Our speech enhancement algorithm is the speech process after the speech reconstruction algorithm, so whether the algorithm can be used in real time depends on the speed of the speech reconstruction algorithm. In the following content, we discuss some key factors that affect the performance of speech enhancement algorithm:

(1)

Loudspeaker performance: In order to provide a benchmark for frequency response, we use a sinusoidal signal which frequency varies from 80 to 1600 Hz and amplitude remains constant at 1 as the audio at the sound source. However, there will be errors in the sinusoidal signal played by the loudspeaker. These errors will be fewer if the loudspeaker performance is better.

(2)

Environmental noise and platform vibration: In the experiment, we find that the environmental noise and the vibration of the experimental platform seriously interfere with the sinusoidal signal reconstruction, and then affect the frequency spectrum correlation coefficient between the original sinusoidal signal and the reconstructed signal. The reconstructed sinusoidal signal contains environmental noise and vibration of the experimental platform, but the original signal is a clean and impurity-free speech, and the correlation coefficient between the two is low. Therefore, a quiet environment and a stable experimental platform are conducive to the verification of experimental results.

6. Conclusions

The main innovation of this paper is to propose a speech enhancement algorithm to solve the frequency response problem of speech signal reconstruction from laser speckle images. The experimental results in this paper show that our speech enhancement algorithm can effectively improve the accuracy of reconstructed speech, and the comparison of the reconstruction accuracy of different vibration object datasets verifies the practicability of the algorithm. In the experimental results, we found that when the ambient noise is small and the vibration interference of the experimental platform is small, the reconstructed speech accuracy is high. Our algorithm achieves a major advance of reconstructing speech from laser speckle images.

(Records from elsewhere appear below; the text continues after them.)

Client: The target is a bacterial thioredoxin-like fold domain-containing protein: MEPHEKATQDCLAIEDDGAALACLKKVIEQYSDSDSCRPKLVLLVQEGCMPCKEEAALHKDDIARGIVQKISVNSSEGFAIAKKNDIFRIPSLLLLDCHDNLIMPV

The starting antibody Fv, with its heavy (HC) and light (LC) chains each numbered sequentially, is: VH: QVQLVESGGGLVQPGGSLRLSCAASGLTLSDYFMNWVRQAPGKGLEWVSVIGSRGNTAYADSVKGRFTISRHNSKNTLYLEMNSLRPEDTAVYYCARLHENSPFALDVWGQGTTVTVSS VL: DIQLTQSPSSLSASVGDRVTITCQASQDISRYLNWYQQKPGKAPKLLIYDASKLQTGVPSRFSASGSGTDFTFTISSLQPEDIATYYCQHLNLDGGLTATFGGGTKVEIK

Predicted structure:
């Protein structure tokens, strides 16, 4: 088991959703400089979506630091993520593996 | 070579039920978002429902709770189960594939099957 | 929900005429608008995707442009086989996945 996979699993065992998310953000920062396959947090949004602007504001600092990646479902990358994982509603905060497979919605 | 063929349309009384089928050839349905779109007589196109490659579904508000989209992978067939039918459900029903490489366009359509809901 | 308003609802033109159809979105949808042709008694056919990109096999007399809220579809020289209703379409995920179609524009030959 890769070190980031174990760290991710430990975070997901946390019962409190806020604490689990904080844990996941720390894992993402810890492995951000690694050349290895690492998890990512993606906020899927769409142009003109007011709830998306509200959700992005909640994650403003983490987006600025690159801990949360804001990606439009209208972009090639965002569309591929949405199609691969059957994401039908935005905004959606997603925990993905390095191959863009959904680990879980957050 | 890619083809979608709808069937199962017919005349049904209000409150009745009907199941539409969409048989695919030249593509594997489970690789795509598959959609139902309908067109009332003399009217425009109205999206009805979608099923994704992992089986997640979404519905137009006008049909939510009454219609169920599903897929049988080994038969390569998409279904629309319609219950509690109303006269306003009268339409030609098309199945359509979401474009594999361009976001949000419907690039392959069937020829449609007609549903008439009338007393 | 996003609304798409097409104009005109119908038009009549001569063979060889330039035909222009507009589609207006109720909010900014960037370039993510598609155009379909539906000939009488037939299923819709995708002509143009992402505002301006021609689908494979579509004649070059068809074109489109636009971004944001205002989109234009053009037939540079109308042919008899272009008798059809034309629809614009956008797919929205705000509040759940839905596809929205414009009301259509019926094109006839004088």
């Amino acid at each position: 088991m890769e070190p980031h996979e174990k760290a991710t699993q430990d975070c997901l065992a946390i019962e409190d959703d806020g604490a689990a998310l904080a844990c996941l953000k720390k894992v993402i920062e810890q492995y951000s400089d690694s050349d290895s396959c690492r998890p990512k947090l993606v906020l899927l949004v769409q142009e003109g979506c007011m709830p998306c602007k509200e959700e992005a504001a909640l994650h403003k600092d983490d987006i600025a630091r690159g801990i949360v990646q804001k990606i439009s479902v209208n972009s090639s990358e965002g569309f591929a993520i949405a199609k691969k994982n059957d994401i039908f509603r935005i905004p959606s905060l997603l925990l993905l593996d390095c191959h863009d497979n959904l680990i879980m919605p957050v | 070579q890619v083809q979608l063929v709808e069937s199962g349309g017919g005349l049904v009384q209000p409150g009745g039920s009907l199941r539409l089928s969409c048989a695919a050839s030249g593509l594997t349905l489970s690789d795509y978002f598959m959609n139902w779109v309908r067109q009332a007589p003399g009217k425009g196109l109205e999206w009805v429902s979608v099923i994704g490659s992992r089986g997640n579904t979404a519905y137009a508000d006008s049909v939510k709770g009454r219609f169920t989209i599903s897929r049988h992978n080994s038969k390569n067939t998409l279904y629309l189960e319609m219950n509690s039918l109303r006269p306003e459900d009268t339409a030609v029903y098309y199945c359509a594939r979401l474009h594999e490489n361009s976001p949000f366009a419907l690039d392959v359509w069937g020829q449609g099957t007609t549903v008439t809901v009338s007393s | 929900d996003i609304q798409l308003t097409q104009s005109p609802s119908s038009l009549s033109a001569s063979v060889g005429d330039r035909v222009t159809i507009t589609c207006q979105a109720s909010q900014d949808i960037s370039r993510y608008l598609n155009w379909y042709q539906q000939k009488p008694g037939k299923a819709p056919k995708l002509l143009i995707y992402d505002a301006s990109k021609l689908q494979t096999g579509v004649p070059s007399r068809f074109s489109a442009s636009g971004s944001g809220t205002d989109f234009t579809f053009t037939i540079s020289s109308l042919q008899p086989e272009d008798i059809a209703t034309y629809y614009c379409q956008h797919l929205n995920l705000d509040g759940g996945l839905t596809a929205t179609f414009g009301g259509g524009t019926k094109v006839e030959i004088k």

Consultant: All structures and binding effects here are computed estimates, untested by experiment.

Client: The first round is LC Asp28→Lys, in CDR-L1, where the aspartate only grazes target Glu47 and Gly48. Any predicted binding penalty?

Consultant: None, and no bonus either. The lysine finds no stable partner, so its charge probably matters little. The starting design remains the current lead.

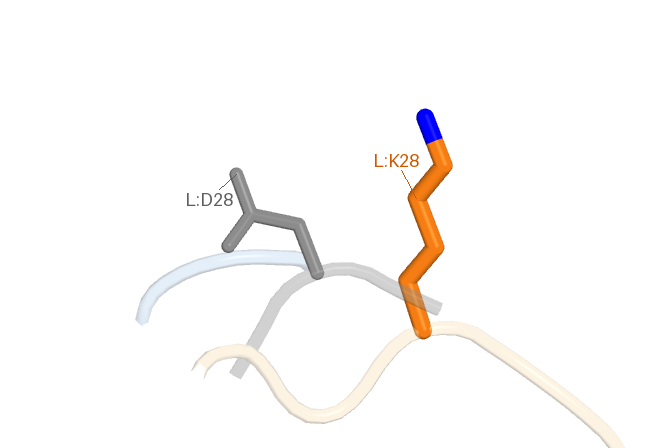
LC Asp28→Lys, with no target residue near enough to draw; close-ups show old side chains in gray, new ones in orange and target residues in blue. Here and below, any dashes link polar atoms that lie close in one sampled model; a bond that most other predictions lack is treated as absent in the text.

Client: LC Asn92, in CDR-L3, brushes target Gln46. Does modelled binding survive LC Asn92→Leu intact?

Although our speech enhancement algorithm has an obvious effect on reducing the frequency response problem, it also introduces some noise signals while increasing the accuracy of the reconstructed speech. In order to obtain higher-definition speech signals, we also need to make further improvements to the speech enhancement algorithm. In the future, we will focus on reconstructing speech with a small frequency response and high definition.